===== DATASET EXTRACT

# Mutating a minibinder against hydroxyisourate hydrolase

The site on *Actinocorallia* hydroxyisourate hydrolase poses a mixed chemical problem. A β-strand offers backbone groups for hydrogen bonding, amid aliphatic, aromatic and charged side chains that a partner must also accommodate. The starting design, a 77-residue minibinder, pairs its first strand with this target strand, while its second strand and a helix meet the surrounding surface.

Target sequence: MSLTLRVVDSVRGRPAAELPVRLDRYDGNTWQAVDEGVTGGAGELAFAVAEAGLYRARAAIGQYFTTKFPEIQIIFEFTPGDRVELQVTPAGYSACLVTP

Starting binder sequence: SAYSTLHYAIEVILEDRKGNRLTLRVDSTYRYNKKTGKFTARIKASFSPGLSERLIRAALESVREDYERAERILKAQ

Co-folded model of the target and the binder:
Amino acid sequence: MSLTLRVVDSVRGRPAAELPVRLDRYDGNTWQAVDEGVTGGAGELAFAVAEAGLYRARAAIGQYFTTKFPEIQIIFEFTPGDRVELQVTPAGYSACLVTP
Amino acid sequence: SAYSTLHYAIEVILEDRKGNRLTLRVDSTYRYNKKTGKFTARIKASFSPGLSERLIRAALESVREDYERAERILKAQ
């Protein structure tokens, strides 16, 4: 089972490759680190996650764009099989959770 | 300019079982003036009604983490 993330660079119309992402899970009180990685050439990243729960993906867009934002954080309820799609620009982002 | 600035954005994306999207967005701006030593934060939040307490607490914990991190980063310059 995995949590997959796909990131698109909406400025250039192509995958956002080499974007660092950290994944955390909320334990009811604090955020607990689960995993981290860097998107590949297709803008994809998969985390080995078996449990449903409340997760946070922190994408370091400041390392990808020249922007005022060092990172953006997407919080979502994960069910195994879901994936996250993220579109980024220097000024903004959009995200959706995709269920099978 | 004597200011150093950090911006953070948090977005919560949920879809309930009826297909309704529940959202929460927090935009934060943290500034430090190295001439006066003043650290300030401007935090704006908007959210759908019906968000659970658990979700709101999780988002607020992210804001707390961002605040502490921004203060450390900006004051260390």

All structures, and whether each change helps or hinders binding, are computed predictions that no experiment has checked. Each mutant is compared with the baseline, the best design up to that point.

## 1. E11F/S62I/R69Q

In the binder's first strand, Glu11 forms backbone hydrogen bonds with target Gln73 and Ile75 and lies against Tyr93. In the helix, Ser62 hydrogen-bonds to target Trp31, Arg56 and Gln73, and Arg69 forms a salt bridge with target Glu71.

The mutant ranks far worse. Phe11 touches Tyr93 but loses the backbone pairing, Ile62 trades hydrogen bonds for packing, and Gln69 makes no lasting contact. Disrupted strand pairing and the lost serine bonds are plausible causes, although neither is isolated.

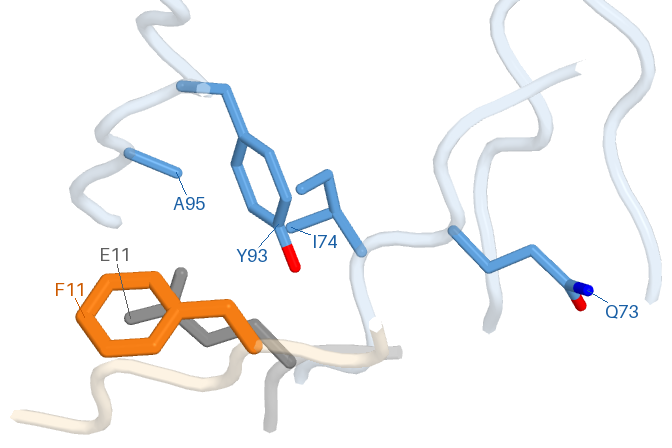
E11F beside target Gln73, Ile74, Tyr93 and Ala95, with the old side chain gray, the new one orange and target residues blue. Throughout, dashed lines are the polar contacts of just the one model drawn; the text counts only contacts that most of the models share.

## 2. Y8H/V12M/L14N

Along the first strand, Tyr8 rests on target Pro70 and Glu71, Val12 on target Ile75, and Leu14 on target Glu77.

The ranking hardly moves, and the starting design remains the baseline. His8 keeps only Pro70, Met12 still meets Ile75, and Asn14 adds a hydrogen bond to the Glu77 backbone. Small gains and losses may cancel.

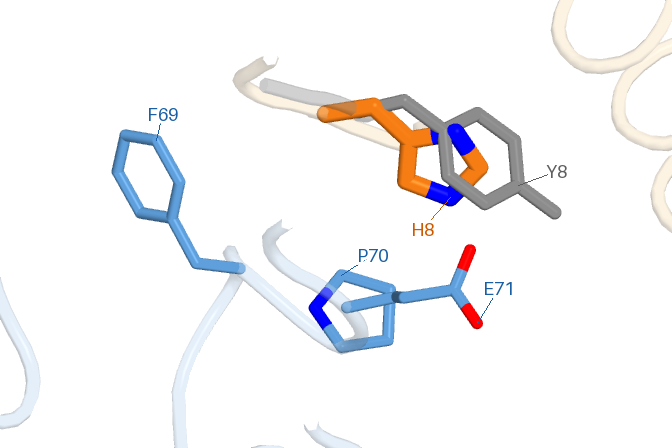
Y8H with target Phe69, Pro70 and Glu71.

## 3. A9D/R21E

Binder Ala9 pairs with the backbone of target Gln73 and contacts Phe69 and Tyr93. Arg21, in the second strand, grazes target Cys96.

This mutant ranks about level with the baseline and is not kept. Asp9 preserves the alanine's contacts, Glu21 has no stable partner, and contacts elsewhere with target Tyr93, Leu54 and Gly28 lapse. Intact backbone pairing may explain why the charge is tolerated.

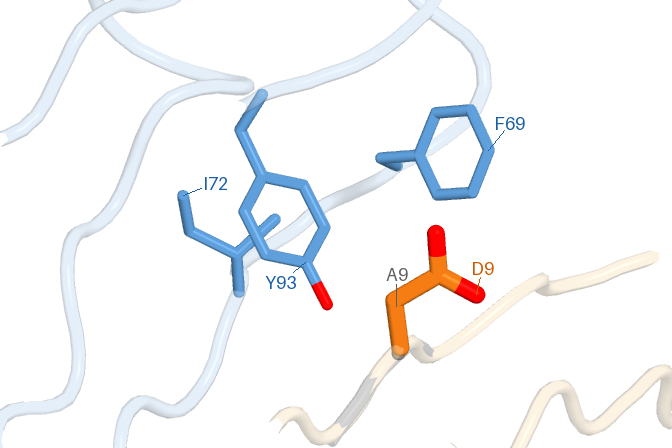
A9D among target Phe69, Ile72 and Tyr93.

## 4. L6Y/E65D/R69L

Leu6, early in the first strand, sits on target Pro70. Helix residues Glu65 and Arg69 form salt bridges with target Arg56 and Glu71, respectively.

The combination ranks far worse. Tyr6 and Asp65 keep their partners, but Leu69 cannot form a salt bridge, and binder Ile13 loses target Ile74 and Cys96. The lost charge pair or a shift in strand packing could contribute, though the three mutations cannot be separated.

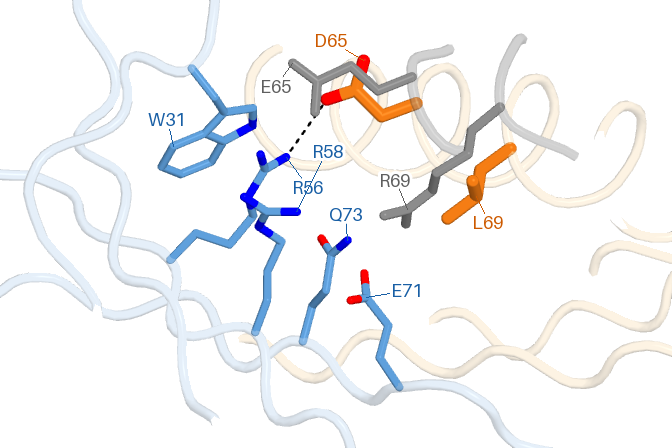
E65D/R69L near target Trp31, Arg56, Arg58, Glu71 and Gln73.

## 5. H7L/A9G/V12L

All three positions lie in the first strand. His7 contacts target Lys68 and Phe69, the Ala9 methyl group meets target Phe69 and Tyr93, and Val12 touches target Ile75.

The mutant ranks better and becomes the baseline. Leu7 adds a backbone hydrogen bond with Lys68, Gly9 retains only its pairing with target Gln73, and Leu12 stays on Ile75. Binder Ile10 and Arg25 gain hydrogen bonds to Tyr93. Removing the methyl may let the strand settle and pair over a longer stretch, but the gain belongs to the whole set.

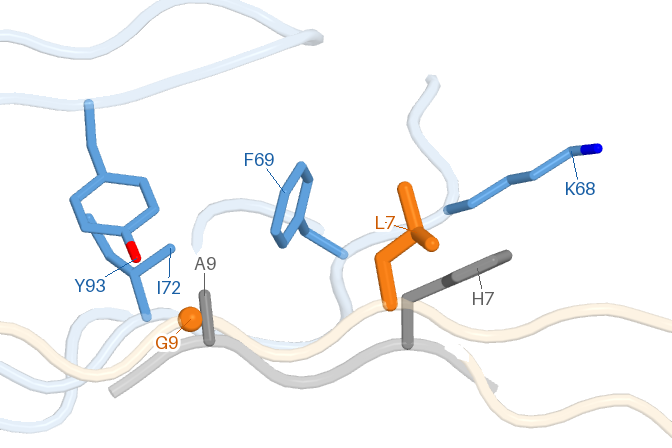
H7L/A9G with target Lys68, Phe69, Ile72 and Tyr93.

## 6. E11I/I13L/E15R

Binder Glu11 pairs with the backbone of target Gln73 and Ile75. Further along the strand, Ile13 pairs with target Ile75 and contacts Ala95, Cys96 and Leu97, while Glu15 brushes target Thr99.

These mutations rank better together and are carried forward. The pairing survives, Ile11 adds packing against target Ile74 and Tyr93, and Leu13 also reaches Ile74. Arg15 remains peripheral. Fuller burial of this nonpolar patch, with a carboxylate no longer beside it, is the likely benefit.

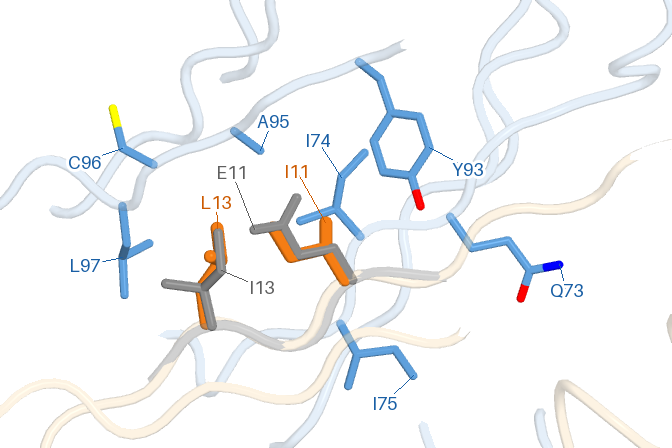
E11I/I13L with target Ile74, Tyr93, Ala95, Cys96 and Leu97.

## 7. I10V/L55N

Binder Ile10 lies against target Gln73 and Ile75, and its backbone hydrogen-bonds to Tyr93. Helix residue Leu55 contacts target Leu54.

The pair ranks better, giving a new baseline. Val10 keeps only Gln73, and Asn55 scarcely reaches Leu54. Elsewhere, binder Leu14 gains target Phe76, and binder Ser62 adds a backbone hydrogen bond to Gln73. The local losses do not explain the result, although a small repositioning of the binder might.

==========

**TASK BRIEF**
When pictures appear among the entries, skip them and copy all remaining text precisely.

**ANSWER BOX**
# Mutating a minibinder against hydroxyisourate hydrolase

The site on *Actinocorallia* hydroxyisourate hydrolase poses a mixed chemical problem. A β-strand offers backbone groups for hydrogen bonding, amid aliphatic, aromatic and charged side chains that a partner must also accommodate. The starting design, a 77-residue minibinder, pairs its first strand with this target strand, while its second strand and a helix meet the surrounding surface.

Target sequence: MSLTLRVVDSVRGRPAAELPVRLDRYDGNTWQAVDEGVTGGAGELAFAVAEAGLYRARAAIGQYFTTKFPEIQIIFEFTPGDRVELQVTPAGYSACLVTP

Starting binder sequence: SAYSTLHYAIEVILEDRKGNRLTLRVDSTYRYNKKTGKFTARIKASFSPGLSERLIRAALESVREDYERAERILKAQ

Co-folded model of the target and the binder:
Amino acid sequence: MSLTLRVVDSVRGRPAAELPVRLDRYDGNTWQAVDEGVTGGAGELAFAVAEAGLYRARAAIGQYFTTKFPEIQIIFEFTPGDRVELQVTPAGYSACLVTP
Amino acid sequence: SAYSTLHYAIEVILEDRKGNRLTLRVDSTYRYNKKTGKFTARIKASFSPGLSERLIRAALESVREDYERAERILKAQ
């Protein structure tokens, strides 16, 4: 089972490759680190996650764009099989959770 | 300019079982003036009604983490 993330660079119309992402899970009180990685050439990243729960993906867009934002954080309820799609620009982002 | 600035954005994306999207967005701006030593934060939040307490607490914990991190980063310059 995995949590997959796909990131698109909406400025250039192509995958956002080499974007660092950290994944955390909320334990009811604090955020607990689960995993981290860097998107590949297709803008994809998969985390080995078996449990449903409340997760946070922190994408370091400041390392990808020249922007005022060092990172953006997407919080979502994960069910195994879901994936996250993220579109980024220097000024903004959009995200959706995709269920099978 | 004597200011150093950090911006953070948090977005919560949920879809309930009826297909309704529940959202929460927090935009934060943290500034430090190295001439006066003043650290300030401007935090704006908007959210759908019906968000659970658990979700709101999780988002607020992210804001707390961002605040502490921004203060450390900006004051260390």

All structures, and whether each change helps or hinders binding, are computed predictions that no experiment has checked. Each mutant is compared with the baseline, the best design up to that point.

## 1. E11F/S62I/R69Q

In the binder's first strand, Glu11 forms backbone hydrogen bonds with target Gln73 and Ile75 and lies against Tyr93. In the helix, Ser62 hydrogen-bonds to target Trp31, Arg56 and Gln73, and Arg69 forms a salt bridge with target Glu71.

The mutant ranks far worse. Phe11 touches Tyr93 but loses the backbone pairing, Ile62 trades hydrogen bonds for packing, and Gln69 makes no lasting contact. Disrupted strand pairing and the lost serine bonds are plausible causes, although neither is isolated.

E11F beside target Gln73, Ile74, Tyr93 and Ala95, with the old side chain gray, the new one orange and target residues blue. Throughout, dashed lines are the polar contacts of just the one model drawn; the text counts only contacts that most of the models share.

## 2. Y8H/V12M/L14N

Along the first strand, Tyr8 rests on target Pro70 and Glu71, Val12 on target Ile75, and Leu14 on target Glu77.

The ranking hardly moves, and the starting design remains the baseline. His8 keeps only Pro70, Met12 still meets Ile75, and Asn14 adds a hydrogen bond to the Glu77 backbone. Small gains and losses may cancel.

Y8H with target Phe69, Pro70 and Glu71.

## 3. A9D/R21E

Binder Ala9 pairs with the backbone of target Gln73 and contacts Phe69 and Tyr93. Arg21, in the second strand, grazes target Cys96.

This mutant ranks about level with the baseline and is not kept. Asp9 preserves the alanine's contacts, Glu21 has no stable partner, and contacts elsewhere with target Tyr93, Leu54 and Gly28 lapse. Intact backbone pairing may explain why the charge is tolerated.

A9D among target Phe69, Ile72 and Tyr93.

## 4. L6Y/E65D/R69L

Leu6, early in the first strand, sits on target Pro70. Helix residues Glu65 and Arg69 form salt bridges with target Arg56 and Glu71, respectively.

The combination ranks far worse. Tyr6 and Asp65 keep their partners, but Leu69 cannot form a salt bridge, and binder Ile13 loses target Ile74 and Cys96. The lost charge pair or a shift in strand packing could contribute, though the three mutations cannot be separated.

E65D/R69L near target Trp31, Arg56, Arg58, Glu71 and Gln73.

## 5. H7L/A9G/V12L

All three positions lie in the first strand. His7 contacts target Lys68 and Phe69, the Ala9 methyl group meets target Phe69 and Tyr93, and Val12 touches target Ile75.

The mutant ranks better and becomes the baseline. Leu7 adds a backbone hydrogen bond with Lys68, Gly9 retains only its pairing with target Gln73, and Leu12 stays on Ile75. Binder Ile10 and Arg25 gain hydrogen bonds to Tyr93. Removing the methyl may let the strand settle and pair over a longer stretch, but the gain belongs to the whole set.

H7L/A9G with target Lys68, Phe69, Ile72 and Tyr93.

## 6. E11I/I13L/E15R

Binder Glu11 pairs with the backbone of target Gln73 and Ile75. Further along the strand, Ile13 pairs with target Ile75 and contacts Ala95, Cys96 and Leu97, while Glu15 brushes target Thr99.

These mutations rank better together and are carried forward. The pairing survives, Ile11 adds packing against target Ile74 and Tyr93, and Leu13 also reaches Ile74. Arg15 remains peripheral. Fuller burial of this nonpolar patch, with a carboxylate no longer beside it, is the likely benefit.

E11I/I13L with target Ile74, Tyr93, Ala95, Cys96 and Leu97.

## 7. I10V/L55N

Binder Ile10 lies against target Gln73 and Ile75, and its backbone hydrogen-bonds to Tyr93. Helix residue Leu55 contacts target Leu54.

The pair ranks better, giving a new baseline. Val10 keeps only Gln73, and Asn55 scarcely reaches Leu54. Elsewhere, binder Leu14 gains target Phe76, and binder Ser62 adds a backbone hydrogen bond to Gln73. The local losses do not explain the result, although a small repositioning of the binder might.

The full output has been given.